MATERIAL TO PROCESS:
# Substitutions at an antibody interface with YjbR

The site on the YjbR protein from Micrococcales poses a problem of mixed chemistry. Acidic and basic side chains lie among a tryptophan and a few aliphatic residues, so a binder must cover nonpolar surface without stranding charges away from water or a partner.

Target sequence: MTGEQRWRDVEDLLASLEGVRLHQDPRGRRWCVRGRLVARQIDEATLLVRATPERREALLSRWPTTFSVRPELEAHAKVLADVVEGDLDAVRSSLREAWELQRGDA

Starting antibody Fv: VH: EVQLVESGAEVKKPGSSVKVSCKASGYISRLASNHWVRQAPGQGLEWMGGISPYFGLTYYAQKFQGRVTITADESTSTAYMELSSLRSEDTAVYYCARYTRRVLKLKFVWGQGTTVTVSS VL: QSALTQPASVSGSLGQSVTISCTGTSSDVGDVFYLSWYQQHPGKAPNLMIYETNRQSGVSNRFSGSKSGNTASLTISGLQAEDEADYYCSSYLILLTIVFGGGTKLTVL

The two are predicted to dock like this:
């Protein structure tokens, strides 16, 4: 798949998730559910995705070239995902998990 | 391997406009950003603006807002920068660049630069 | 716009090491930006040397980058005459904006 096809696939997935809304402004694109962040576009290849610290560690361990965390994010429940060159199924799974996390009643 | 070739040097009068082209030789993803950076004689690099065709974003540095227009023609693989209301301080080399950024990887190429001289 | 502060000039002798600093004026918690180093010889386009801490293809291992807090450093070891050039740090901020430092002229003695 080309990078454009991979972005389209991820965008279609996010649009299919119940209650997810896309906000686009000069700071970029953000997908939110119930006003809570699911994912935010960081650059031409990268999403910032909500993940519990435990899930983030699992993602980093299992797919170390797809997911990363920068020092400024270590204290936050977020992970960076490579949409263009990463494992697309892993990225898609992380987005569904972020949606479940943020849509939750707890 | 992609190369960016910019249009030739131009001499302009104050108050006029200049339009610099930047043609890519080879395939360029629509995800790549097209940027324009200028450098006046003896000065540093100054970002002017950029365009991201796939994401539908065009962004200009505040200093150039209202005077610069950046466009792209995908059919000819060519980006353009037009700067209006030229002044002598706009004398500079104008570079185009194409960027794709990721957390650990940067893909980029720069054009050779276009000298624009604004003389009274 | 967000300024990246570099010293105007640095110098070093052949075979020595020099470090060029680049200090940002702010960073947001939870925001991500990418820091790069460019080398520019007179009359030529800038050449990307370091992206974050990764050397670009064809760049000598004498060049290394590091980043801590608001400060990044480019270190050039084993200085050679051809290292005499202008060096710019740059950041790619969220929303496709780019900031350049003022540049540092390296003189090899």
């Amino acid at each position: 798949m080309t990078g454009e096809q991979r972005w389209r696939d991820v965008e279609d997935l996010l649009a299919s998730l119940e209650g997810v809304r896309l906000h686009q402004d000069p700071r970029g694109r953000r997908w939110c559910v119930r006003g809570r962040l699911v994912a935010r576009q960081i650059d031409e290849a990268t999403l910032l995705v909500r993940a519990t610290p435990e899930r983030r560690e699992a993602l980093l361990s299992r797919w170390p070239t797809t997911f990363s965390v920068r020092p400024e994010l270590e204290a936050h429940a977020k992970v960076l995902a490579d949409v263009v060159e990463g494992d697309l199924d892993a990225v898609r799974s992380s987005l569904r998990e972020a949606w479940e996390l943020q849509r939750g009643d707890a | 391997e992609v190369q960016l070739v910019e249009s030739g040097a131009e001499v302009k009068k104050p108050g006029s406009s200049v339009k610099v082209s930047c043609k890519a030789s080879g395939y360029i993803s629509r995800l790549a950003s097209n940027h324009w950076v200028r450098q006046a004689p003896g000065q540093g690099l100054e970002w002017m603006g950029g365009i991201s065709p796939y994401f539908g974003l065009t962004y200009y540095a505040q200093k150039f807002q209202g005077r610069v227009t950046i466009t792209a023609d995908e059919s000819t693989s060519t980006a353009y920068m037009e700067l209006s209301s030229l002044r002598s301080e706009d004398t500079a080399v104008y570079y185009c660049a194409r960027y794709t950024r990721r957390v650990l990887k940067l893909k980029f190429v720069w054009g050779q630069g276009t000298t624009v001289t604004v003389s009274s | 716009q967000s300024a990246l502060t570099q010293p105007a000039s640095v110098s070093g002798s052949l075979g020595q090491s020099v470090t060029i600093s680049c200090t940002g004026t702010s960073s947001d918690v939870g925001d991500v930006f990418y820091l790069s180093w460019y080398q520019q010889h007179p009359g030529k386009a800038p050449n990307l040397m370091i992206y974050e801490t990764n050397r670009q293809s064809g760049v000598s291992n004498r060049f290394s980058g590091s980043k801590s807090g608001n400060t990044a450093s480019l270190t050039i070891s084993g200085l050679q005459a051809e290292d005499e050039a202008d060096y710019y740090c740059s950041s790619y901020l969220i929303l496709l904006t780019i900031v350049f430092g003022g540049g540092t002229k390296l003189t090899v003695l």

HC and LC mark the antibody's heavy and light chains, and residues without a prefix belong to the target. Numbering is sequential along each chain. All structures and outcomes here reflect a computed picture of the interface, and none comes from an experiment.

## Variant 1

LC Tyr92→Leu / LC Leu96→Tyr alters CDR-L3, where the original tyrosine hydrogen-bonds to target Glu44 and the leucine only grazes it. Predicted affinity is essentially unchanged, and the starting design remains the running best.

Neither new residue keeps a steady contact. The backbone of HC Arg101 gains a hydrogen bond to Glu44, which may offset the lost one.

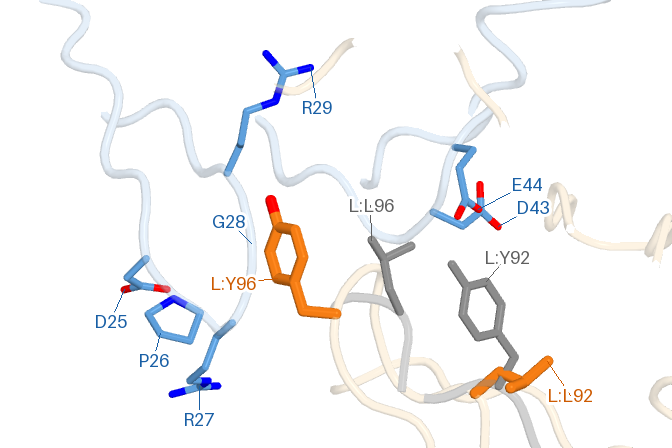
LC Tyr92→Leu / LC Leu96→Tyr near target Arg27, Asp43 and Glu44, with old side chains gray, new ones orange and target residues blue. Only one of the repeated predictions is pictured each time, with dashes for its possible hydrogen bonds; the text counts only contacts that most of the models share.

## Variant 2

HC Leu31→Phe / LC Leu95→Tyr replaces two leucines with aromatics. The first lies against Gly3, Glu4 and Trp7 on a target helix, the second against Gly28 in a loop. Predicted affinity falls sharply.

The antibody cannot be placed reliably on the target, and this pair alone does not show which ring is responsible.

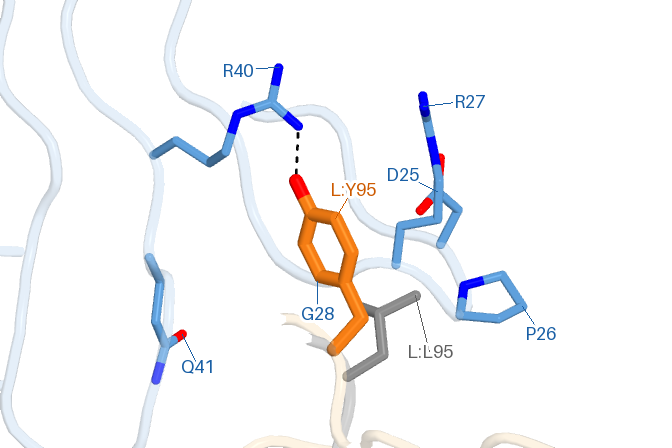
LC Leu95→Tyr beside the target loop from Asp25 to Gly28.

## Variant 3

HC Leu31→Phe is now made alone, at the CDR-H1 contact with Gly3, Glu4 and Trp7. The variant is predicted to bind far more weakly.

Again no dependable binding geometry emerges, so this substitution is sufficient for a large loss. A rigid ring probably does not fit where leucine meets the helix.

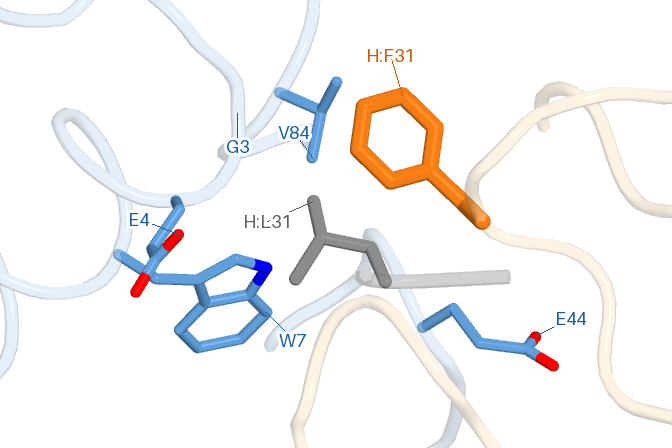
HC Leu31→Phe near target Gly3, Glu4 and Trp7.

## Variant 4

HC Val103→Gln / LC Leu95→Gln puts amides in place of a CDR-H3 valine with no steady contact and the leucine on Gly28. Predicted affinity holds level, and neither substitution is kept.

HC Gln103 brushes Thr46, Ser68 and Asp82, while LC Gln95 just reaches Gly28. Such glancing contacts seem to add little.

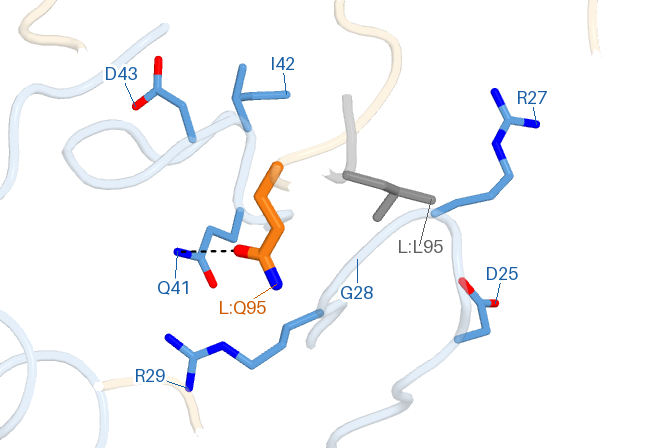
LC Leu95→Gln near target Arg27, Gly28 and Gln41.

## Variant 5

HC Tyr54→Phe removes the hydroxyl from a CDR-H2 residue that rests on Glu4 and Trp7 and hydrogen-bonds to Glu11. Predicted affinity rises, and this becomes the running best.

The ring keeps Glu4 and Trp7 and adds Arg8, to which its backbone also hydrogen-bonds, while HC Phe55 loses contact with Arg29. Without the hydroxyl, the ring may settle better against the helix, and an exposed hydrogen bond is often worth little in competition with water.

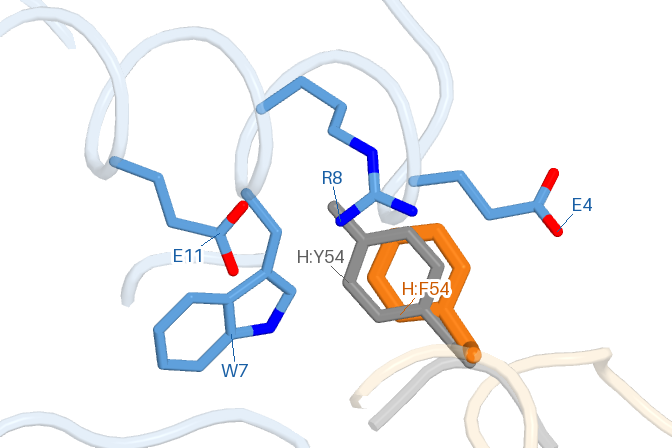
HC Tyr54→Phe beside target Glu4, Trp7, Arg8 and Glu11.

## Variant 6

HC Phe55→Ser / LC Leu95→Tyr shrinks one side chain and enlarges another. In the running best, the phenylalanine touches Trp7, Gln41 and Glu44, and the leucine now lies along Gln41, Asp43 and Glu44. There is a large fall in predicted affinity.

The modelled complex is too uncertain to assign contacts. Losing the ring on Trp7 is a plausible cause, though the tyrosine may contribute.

TASK PROMPT: From the records above, copy only the lines running from the line holding "HC Leu31→Phe is" through the line holding "## Variant 6", with no pictures.

EXERCISE ANSWER:
HC Leu31→Phe is now made alone, at the CDR-H1 contact with Gly3, Glu4 and Trp7. The variant is predicted to bind far more weakly.

Again no dependable binding geometry emerges, so this substitution is sufficient for a large loss. A rigid ring probably does not fit where leucine meets the helix.

HC Leu31→Phe near target Gly3, Glu4 and Trp7.

## Variant 4

HC Val103→Gln / LC Leu95→Gln puts amides in place of a CDR-H3 valine with no steady contact and the leucine on Gly28. Predicted affinity holds level, and neither substitution is kept.

HC Gln103 brushes Thr46, Ser68 and Asp82, while LC Gln95 just reaches Gly28. Such glancing contacts seem to add little.

LC Leu95→Gln near target Arg27, Gly28 and Gln41.

## Variant 5

HC Tyr54→Phe removes the hydroxyl from a CDR-H2 residue that rests on Glu4 and Trp7 and hydrogen-bonds to Glu11. Predicted affinity rises, and this becomes the running best.

The ring keeps Glu4 and Trp7 and adds Arg8, to which its backbone also hydrogen-bonds, while HC Phe55 loses contact with Arg29. Without the hydroxyl, the ring may settle better against the helix, and an exposed hydrogen bond is often worth little in competition with water.

HC Tyr54→Phe beside target Glu4, Trp7, Arg8 and Glu11.

## Variant 6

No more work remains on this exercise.